[GIVEN DATA — start]

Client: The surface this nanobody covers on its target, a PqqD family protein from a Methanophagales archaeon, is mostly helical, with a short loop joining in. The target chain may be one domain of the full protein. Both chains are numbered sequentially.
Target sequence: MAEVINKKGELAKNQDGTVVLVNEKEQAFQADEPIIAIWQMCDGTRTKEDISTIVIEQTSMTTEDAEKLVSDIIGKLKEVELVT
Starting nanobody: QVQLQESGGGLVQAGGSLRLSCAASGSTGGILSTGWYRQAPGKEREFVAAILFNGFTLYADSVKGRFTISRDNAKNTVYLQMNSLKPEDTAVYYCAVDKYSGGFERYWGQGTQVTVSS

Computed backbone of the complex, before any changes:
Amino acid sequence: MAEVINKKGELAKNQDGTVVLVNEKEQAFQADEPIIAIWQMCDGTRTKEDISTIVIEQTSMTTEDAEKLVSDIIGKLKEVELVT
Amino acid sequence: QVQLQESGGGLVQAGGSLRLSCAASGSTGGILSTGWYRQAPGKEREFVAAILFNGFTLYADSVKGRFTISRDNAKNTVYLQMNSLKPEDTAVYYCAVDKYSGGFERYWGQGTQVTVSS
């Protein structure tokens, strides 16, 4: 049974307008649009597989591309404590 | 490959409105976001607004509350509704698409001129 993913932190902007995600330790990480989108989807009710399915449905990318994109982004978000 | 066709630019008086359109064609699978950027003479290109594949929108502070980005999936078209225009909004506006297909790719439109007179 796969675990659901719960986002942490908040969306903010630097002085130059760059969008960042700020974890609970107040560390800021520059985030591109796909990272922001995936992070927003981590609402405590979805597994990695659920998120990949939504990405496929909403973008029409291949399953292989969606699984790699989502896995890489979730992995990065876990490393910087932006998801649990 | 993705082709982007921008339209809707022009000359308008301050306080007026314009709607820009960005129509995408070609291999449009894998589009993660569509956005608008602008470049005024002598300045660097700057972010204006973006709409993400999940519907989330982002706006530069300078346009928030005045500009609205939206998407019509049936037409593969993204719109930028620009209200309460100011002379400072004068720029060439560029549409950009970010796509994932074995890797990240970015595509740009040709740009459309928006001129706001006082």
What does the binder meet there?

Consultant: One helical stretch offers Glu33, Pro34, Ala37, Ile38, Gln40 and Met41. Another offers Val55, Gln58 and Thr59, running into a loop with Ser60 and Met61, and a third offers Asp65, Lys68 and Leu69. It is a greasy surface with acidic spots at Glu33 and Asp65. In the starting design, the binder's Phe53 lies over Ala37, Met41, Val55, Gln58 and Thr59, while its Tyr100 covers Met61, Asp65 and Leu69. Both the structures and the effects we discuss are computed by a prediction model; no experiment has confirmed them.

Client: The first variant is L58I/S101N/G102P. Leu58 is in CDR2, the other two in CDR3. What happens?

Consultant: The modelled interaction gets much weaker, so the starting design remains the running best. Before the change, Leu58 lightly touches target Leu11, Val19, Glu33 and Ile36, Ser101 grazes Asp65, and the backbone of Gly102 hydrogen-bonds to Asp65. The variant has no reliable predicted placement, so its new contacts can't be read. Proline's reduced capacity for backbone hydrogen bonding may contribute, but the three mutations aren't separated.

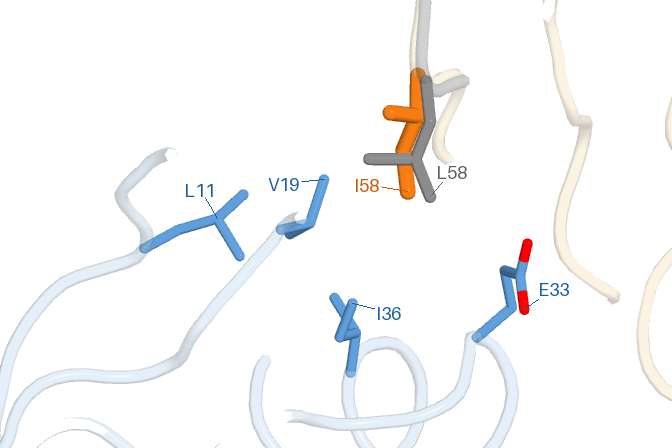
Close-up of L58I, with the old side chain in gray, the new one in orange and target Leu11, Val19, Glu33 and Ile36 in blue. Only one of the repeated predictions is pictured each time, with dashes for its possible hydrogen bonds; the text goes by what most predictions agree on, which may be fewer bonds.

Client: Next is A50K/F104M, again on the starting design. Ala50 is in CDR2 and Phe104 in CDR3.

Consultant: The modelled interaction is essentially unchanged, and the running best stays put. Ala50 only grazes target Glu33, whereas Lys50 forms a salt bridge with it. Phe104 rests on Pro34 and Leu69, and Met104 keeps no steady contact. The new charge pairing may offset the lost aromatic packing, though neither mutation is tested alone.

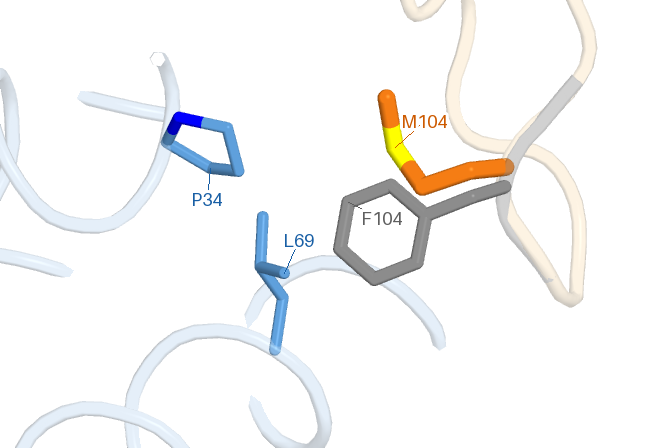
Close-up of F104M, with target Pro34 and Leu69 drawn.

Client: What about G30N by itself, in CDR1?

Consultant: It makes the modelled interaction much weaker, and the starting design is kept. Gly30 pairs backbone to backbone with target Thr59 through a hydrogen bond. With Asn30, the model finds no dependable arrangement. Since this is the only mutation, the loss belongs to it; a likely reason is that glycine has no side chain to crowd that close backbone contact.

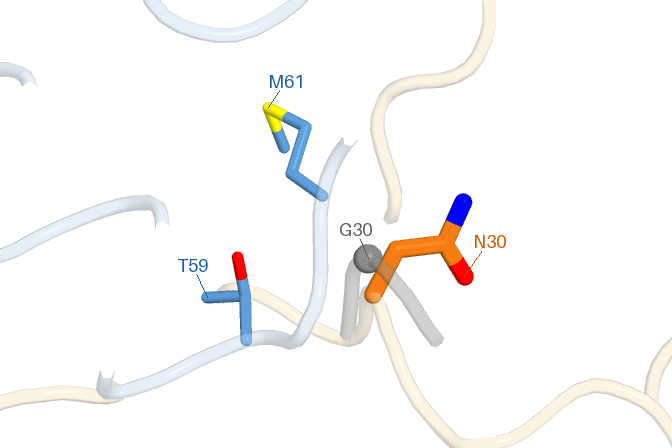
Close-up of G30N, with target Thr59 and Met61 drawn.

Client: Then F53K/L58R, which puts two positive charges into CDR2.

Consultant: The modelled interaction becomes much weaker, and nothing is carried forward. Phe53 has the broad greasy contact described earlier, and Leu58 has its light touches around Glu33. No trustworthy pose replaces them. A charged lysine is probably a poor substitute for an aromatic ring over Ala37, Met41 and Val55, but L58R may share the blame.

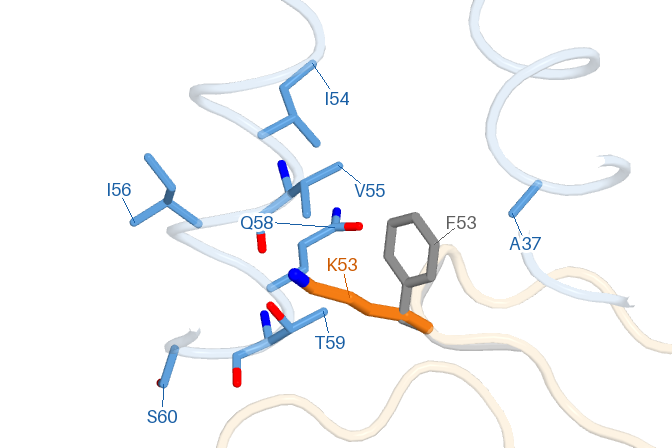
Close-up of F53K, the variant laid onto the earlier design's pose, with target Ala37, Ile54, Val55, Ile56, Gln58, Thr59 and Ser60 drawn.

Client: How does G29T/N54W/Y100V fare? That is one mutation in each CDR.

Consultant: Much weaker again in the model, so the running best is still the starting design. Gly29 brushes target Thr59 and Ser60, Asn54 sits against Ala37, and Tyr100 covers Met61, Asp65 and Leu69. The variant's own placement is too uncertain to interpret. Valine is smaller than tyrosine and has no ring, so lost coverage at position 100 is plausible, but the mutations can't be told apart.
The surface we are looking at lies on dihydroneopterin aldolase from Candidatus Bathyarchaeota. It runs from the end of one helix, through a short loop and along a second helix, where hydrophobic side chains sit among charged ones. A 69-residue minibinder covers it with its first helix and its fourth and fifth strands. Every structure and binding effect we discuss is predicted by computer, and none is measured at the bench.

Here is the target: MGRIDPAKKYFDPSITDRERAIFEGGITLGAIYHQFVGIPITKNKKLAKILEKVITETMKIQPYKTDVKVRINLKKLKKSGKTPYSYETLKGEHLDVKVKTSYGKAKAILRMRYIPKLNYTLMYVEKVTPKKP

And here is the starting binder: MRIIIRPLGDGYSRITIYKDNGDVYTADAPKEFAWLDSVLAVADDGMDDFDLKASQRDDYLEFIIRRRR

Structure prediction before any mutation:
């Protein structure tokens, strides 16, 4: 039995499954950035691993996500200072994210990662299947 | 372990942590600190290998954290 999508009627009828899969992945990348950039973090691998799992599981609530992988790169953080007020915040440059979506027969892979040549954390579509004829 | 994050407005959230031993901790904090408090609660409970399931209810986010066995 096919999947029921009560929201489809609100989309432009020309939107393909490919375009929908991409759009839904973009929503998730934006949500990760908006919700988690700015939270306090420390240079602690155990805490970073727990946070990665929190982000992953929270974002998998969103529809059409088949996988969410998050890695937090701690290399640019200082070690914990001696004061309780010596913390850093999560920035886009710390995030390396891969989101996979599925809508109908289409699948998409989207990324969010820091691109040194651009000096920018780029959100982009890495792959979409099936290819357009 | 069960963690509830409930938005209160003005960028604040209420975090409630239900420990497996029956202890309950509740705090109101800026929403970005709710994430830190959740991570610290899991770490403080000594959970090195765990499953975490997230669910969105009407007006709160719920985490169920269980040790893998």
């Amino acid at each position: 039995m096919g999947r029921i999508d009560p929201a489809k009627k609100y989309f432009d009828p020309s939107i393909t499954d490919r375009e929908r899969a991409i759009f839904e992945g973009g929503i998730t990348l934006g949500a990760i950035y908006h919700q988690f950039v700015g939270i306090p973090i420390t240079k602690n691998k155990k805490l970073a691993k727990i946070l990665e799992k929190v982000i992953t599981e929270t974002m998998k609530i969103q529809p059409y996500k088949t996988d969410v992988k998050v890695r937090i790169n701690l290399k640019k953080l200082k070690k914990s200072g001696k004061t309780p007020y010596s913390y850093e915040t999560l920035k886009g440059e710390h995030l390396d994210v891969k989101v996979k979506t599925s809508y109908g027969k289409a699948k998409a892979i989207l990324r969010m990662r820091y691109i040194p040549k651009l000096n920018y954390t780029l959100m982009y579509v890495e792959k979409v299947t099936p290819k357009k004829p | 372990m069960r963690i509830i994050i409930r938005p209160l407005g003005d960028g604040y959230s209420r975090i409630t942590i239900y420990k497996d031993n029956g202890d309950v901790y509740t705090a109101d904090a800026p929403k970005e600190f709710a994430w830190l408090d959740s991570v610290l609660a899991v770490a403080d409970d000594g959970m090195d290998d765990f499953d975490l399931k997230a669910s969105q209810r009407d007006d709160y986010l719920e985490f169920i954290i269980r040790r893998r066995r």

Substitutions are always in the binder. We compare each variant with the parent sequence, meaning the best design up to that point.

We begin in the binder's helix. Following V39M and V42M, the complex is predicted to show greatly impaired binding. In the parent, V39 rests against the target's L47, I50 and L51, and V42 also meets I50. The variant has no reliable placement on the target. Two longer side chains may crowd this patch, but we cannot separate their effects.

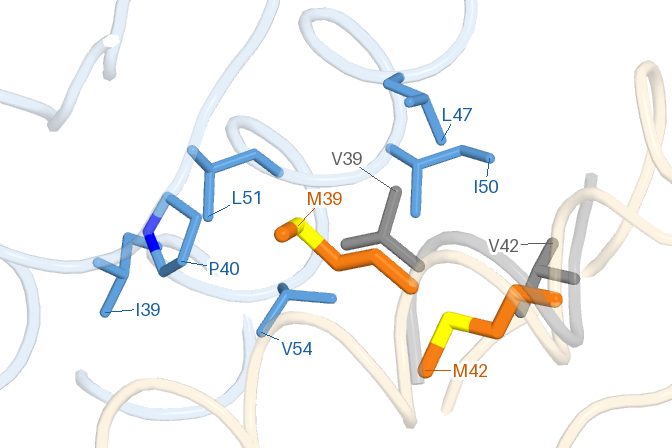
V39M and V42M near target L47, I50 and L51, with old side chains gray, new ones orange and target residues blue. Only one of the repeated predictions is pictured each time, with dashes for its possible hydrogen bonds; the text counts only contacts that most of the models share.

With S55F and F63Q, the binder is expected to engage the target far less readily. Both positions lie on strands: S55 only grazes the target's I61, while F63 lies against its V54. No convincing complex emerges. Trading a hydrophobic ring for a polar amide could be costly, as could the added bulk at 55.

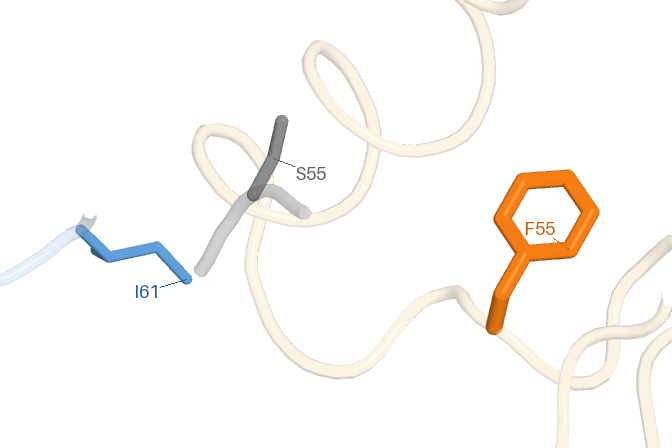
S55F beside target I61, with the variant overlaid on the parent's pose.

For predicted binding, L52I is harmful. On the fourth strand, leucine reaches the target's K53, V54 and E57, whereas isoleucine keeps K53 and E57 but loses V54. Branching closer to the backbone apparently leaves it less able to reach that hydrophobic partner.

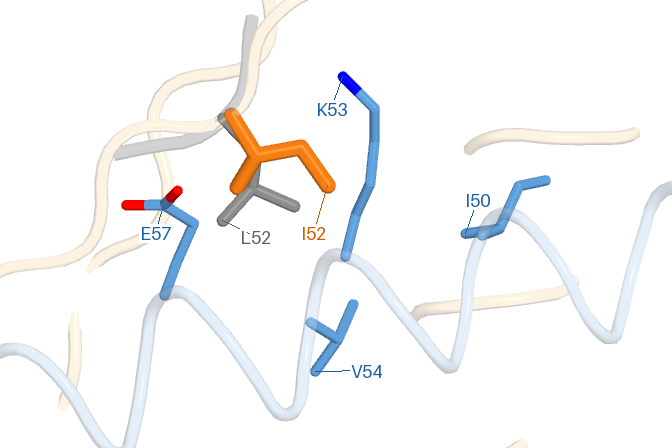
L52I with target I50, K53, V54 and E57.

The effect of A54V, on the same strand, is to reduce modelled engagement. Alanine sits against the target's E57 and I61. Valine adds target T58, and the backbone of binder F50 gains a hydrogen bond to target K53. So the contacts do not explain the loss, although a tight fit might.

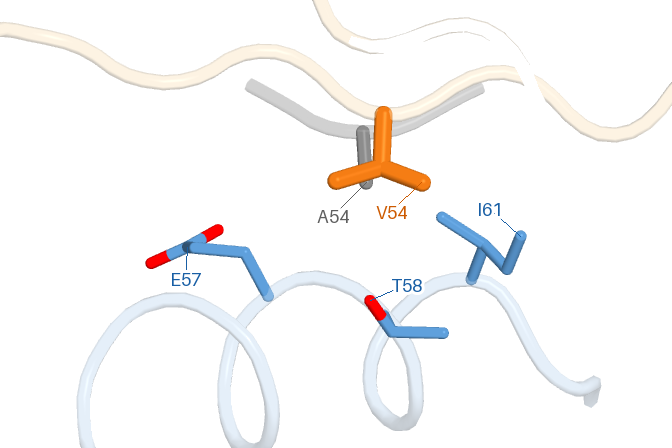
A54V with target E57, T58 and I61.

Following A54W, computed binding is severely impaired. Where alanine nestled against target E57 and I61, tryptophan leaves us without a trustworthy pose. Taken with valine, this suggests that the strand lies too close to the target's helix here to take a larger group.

[GIVEN DATA — finish]

To complete this exercise, transcribe exactly the lines above from the one that holds "Consultant: The modelled interaction becomes" through the one that holds "Structure prediction before". Pictures stay out.

ANSWER SPACE ->
Consultant: The modelled interaction becomes much weaker, and nothing is carried forward. Phe53 has the broad greasy contact described earlier, and Leu58 has its light touches around Glu33. No trustworthy pose replaces them. A charged lysine is probably a poor substitute for an aromatic ring over Ala37, Met41 and Val55, but L58R may share the blame.

Close-up of F53K, the variant laid onto the earlier design's pose, with target Ala37, Ile54, Val55, Ile56, Gln58, Thr59 and Ser60 drawn.

Client: How does G29T/N54W/Y100V fare? That is one mutation in each CDR.

Consultant: Much weaker again in the model, so the running best is still the starting design. Gly29 brushes target Thr59 and Ser60, Asn54 sits against Ala37, and Tyr100 covers Met61, Asp65 and Leu69. The variant's own placement is too uncertain to interpret. Valine is smaller than tyrosine and has no ring, so lost coverage at position 100 is plausible, but the mutations can't be told apart.
The surface we are looking at lies on dihydroneopterin aldolase from Candidatus Bathyarchaeota. It runs from the end of one helix, through a short loop and along a second helix, where hydrophobic side chains sit among charged ones. A 69-residue minibinder covers it with its first helix and its fourth and fifth strands. Every structure and binding effect we discuss is predicted by computer, and none is measured at the bench.

Here is the target: MGRIDPAKKYFDPSITDRERAIFEGGITLGAIYHQFVGIPITKNKKLAKILEKVITETMKIQPYKTDVKVRINLKKLKKSGKTPYSYETLKGEHLDVKVKTSYGKAKAILRMRYIPKLNYTLMYVEKVTPKKP

And here is the starting binder: MRIIIRPLGDGYSRITIYKDNGDVYTADAPKEFAWLDSVLAVADDGMDDFDLKASQRDDYLEFIIRRRR

Structure prediction before any mutation:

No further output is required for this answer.